#### Data supplied:

----------------

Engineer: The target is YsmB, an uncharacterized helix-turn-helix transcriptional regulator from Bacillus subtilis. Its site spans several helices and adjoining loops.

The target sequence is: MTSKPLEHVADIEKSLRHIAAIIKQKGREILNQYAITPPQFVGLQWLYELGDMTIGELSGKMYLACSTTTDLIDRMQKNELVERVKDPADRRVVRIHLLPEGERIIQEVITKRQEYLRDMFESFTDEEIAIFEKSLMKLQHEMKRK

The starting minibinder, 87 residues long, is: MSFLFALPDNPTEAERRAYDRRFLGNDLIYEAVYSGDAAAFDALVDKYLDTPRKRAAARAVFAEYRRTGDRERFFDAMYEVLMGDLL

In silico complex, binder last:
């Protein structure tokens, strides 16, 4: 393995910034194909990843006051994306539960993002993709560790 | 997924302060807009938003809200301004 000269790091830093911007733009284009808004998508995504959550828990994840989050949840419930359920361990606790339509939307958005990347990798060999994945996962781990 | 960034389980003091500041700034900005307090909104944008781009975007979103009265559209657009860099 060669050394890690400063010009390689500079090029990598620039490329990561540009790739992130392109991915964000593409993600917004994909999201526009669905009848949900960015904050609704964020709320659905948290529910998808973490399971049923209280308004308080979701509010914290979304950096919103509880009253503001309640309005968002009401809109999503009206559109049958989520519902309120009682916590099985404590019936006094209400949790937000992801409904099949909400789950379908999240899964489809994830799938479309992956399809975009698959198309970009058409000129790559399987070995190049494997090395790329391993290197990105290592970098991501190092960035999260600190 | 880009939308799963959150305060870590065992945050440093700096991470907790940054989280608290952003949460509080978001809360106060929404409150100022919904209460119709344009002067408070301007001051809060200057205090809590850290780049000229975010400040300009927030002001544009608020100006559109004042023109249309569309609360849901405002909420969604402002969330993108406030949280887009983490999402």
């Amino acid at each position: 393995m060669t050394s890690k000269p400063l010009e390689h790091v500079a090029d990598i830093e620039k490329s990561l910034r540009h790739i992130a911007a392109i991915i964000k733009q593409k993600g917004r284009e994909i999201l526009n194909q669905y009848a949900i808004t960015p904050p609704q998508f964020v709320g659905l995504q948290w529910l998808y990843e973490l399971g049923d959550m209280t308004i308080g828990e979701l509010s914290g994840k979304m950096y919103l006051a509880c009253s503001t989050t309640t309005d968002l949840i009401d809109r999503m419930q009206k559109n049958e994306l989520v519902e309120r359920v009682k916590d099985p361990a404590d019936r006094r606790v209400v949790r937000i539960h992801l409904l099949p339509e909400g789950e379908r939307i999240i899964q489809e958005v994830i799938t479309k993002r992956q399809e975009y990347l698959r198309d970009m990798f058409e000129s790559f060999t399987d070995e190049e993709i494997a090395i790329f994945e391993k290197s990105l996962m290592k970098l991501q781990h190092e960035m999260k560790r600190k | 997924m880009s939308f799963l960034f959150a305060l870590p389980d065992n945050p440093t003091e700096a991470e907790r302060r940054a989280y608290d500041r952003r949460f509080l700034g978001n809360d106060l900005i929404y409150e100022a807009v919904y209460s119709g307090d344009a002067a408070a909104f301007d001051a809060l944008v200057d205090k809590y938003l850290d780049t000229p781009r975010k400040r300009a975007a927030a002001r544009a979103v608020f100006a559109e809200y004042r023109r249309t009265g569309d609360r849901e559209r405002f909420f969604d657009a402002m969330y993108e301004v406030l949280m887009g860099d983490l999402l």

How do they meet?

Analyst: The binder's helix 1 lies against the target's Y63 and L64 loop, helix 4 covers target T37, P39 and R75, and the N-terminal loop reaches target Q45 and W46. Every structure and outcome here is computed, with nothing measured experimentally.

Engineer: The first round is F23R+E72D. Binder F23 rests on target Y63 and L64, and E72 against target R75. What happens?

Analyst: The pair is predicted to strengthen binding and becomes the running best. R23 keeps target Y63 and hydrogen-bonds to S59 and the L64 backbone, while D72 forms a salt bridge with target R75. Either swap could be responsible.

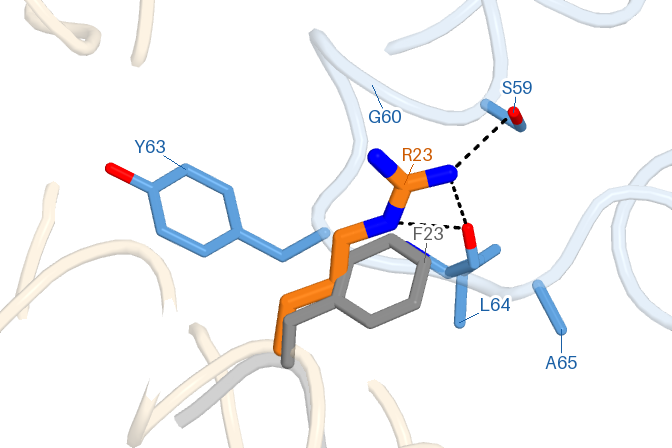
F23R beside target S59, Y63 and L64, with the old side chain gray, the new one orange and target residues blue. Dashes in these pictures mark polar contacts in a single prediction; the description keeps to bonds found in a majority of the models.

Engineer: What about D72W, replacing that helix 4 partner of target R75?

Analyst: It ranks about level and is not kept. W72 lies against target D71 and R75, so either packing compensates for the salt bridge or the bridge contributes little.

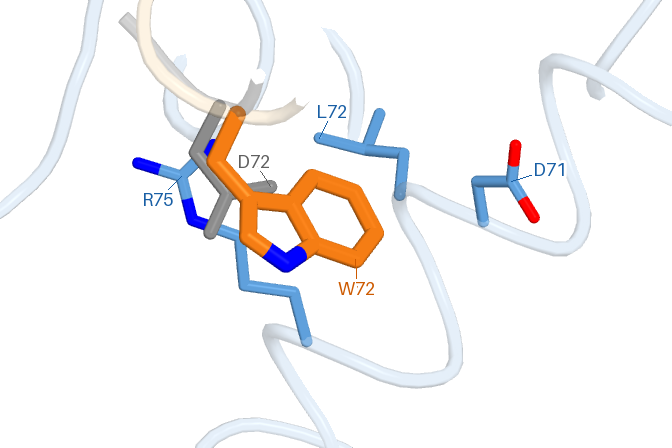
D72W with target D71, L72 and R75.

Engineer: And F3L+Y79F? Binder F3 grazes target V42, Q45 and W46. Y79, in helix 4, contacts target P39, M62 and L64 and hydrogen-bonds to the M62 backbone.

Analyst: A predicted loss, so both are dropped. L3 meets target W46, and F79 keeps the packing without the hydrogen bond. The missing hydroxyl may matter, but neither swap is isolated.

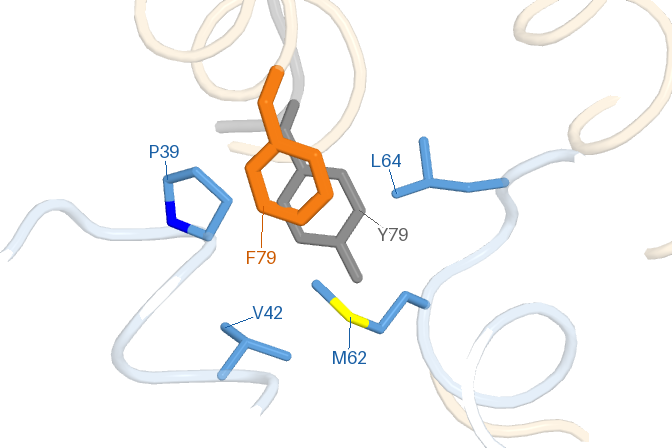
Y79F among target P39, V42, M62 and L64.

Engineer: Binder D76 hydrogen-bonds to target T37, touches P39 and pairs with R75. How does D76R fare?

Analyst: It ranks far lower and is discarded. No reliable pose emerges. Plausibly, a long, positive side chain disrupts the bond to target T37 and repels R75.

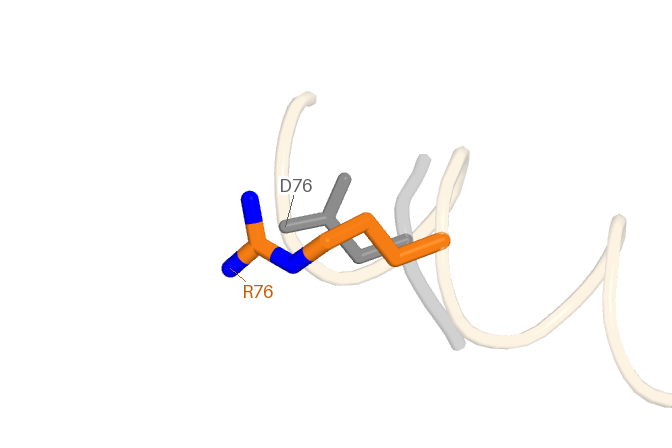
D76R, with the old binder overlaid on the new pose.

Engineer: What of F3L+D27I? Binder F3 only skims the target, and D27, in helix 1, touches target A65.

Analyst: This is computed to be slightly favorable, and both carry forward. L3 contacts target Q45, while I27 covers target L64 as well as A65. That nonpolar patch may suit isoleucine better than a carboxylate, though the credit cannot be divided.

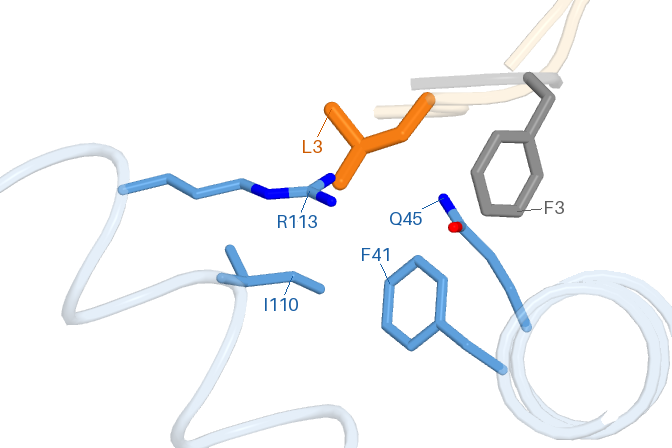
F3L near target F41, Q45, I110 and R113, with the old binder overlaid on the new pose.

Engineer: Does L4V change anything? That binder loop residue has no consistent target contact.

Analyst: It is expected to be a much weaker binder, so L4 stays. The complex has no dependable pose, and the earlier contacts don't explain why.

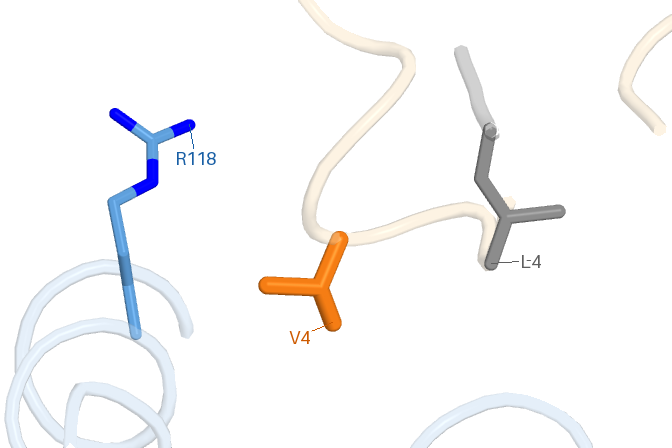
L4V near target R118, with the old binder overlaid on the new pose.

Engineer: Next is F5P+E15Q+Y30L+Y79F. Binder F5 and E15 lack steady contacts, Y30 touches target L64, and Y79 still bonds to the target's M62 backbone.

----------------

Using the entries above, write out exactly the lines from the one with "Analyst: It ranks far" through the one with "D76R, with the", ends included. Leave out any pictures.

#### Worked solution:
Analyst: It ranks far lower and is discarded. No reliable pose emerges. Plausibly, a long, positive side chain disrupts the bond to target T37 and repels R75.

D76R, with the old binder overlaid on the new pose.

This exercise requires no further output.